Figure 1

Cholesterol catabolism pathways. (a) Cholesterol catabolism pathway in Actinomycetes. Mycobacterium tuberculosis and some species of Rhodococcus have the capacity to catabolize cholesterol as a source of carbon and energy. In these strains, two catabolic pathways have been identified. One (step 1) is the side chain degradation pathway, in which the aliphatic side chain on C-17 is removed in a process similar to beta-oxidation. The second is the four-ring degradation pathway (steps 2–8). In ring degradation, three enzymes, cholesterol-3-OH-dehydrogenase (step 2), 3-ketosteroid Δ¹-dehydrogenase (step 3), and 3-ketosteroid-9α-hydroxylase (step 4) catalyze B-ring opening and A-ring aromatization to produce 3-hydroxy-9,10-seconandrost-1,3,5(10)-triene-9,17-dione (3-HSA).
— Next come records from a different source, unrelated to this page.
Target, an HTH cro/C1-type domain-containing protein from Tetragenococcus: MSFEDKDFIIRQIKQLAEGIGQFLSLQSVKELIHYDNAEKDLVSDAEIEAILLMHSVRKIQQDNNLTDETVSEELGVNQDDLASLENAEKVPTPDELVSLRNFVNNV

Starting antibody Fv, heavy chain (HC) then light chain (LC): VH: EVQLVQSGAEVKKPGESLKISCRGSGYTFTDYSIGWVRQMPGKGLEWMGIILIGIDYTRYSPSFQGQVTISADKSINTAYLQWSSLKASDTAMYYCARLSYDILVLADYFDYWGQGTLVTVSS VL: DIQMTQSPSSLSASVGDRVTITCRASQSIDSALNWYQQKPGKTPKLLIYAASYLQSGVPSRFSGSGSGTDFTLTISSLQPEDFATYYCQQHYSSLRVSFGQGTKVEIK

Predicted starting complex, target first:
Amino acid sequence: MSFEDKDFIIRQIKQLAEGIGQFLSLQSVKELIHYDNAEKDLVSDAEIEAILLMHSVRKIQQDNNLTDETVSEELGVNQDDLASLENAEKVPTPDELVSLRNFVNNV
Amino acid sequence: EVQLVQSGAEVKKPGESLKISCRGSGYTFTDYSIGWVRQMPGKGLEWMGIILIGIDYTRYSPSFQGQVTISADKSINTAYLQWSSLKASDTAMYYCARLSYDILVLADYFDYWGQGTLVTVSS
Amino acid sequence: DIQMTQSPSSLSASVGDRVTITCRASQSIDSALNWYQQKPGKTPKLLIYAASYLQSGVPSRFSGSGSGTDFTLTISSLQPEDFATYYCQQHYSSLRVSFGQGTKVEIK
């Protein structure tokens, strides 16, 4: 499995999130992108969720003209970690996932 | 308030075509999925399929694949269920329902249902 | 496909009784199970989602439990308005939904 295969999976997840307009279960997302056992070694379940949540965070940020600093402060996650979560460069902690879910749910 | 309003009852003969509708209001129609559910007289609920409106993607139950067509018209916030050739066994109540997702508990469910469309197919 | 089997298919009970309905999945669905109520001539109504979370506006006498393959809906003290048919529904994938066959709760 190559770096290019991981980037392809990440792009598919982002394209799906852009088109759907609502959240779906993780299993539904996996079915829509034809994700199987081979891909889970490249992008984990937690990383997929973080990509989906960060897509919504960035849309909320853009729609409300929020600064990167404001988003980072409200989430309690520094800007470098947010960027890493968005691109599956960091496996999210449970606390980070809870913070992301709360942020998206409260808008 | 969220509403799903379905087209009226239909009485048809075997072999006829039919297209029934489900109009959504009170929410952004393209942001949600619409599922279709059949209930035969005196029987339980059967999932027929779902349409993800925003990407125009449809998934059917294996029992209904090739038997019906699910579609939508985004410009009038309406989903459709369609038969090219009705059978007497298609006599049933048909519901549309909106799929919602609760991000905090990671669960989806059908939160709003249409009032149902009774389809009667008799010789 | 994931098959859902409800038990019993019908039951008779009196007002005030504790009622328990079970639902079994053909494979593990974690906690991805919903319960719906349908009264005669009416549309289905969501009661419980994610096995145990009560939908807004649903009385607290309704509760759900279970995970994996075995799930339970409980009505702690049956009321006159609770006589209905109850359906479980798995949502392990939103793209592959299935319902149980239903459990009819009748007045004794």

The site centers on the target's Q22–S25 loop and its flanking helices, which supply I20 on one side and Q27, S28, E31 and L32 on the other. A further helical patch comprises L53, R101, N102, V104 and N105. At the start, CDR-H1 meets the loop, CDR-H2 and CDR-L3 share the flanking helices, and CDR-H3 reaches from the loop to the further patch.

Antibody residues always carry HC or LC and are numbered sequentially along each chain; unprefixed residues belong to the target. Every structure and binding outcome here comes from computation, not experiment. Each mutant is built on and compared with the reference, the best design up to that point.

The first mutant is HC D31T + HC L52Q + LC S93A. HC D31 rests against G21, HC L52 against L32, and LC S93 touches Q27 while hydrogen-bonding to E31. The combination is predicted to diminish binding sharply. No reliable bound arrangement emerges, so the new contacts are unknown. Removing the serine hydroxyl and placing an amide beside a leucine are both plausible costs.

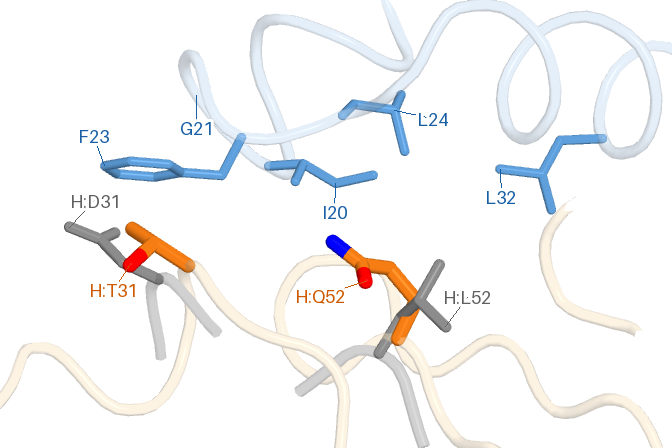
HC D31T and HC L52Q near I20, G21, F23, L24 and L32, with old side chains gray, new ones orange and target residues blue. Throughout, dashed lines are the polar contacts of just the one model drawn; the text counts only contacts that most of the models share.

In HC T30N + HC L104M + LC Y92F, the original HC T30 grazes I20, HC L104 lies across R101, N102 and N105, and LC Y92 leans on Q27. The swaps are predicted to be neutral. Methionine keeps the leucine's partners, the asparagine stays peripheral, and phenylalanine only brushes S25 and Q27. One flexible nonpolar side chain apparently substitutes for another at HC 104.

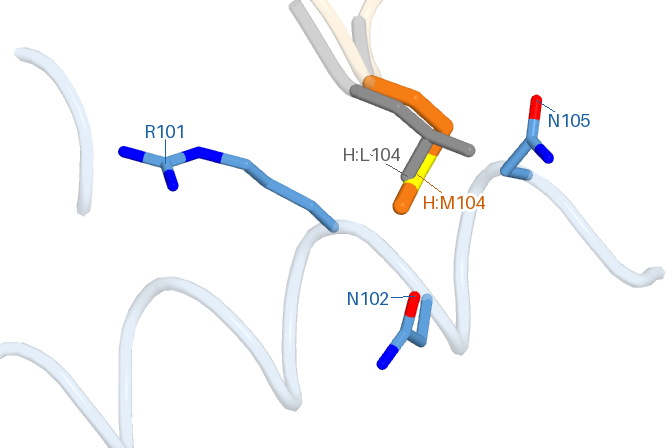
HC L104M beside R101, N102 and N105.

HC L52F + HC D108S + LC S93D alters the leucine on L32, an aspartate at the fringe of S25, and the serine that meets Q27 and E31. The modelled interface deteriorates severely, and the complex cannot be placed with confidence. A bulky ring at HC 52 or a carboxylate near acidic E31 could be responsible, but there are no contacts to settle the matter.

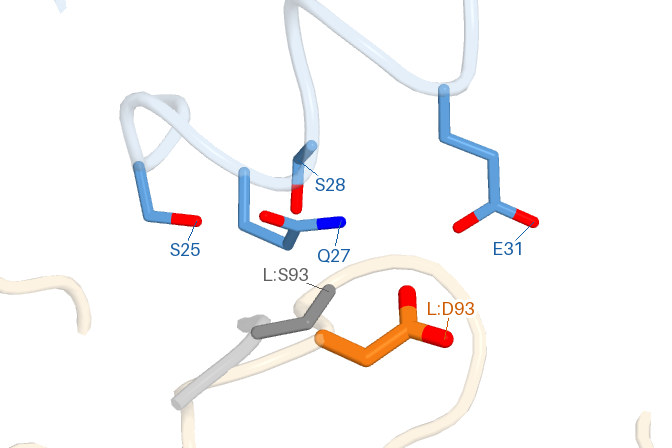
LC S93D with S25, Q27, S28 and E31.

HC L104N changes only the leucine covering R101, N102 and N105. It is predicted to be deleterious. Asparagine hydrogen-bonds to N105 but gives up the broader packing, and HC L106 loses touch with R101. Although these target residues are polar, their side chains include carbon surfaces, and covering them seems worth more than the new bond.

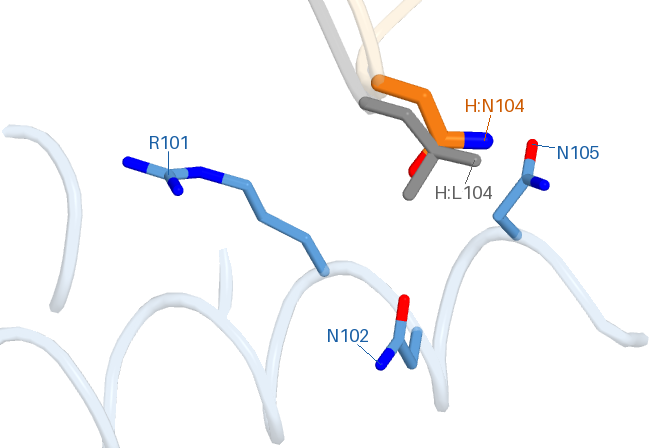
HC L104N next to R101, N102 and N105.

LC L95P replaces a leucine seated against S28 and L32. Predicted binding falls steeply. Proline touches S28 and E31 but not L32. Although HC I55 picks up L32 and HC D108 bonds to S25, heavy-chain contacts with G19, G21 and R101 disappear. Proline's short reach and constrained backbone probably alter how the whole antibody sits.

Three additional enzymes (HasAB, step 5; HasC, step 6; HasD; step 7) then generate 9,17-dioxo-1,2,3,4,10,19-hexanorandrostan-5-oic acid (DOHNAA) via oxygenolytic cleavage of ring A. (b) Theoretical pathway for cholesterol catabolism in humans. Steroidogenic cells express cytochrome p450s that can remove the C-17 side chain during steroid hormone biosynthesis (step 1). However, humans lack enzymes needed to degrade the cyclopentanoperhydrophenanthrene (cholestane) ring. To allow B ring opening in human cells we humanized cholesterol-3-OH-dehydrogenase (CholD; to catalyze step 2), 3-ketosteroid Δ¹-dehydrogenase (Δ¹-KstD; to catalyze step 3) and 3-ketosteroid-9α-hydroxylase (Kst-9αH; to catalyze step 4). Brackets designate unstable intermediate compounds that degrade spontaneously. Abbreviations: DHEA, 3β-hydroxyandrost-5-ene-17-one; AD, androst-4-ene-3,17-dione; ADD, androsta-1,4-diene-3,17-dione; 3,4-DHSA, 3,4-dihydroxy-9,10-seconandrost-1,3,5(10)-triene-9,17-dione; 4,9-DSHA, 4,5–9,10-diseco-3-hydroxy-5,9,17-trioxoandrosta-1(10),2-diene-4-oic acid; DOHNAA, 9,17-dioxo-1,2,3,4,10,19-hexanorandrostan-5-oic acid; PL, 3β-hydroxypregn-5-en-20-one; PD, pregn-4-ene-3,20-dione; PDD, pregn-1,4-diene-3,20-dione; 3-HSP, 3-hydroxy-9,10-secopregn-1,3,5(10)-triene-9,20-dione; 9-OHPDD, 9-hydroxypregn-1,4-diene-3,20-dione. The pathways in part A are based, in part, on the studies of Van der Geize et al.⁵³.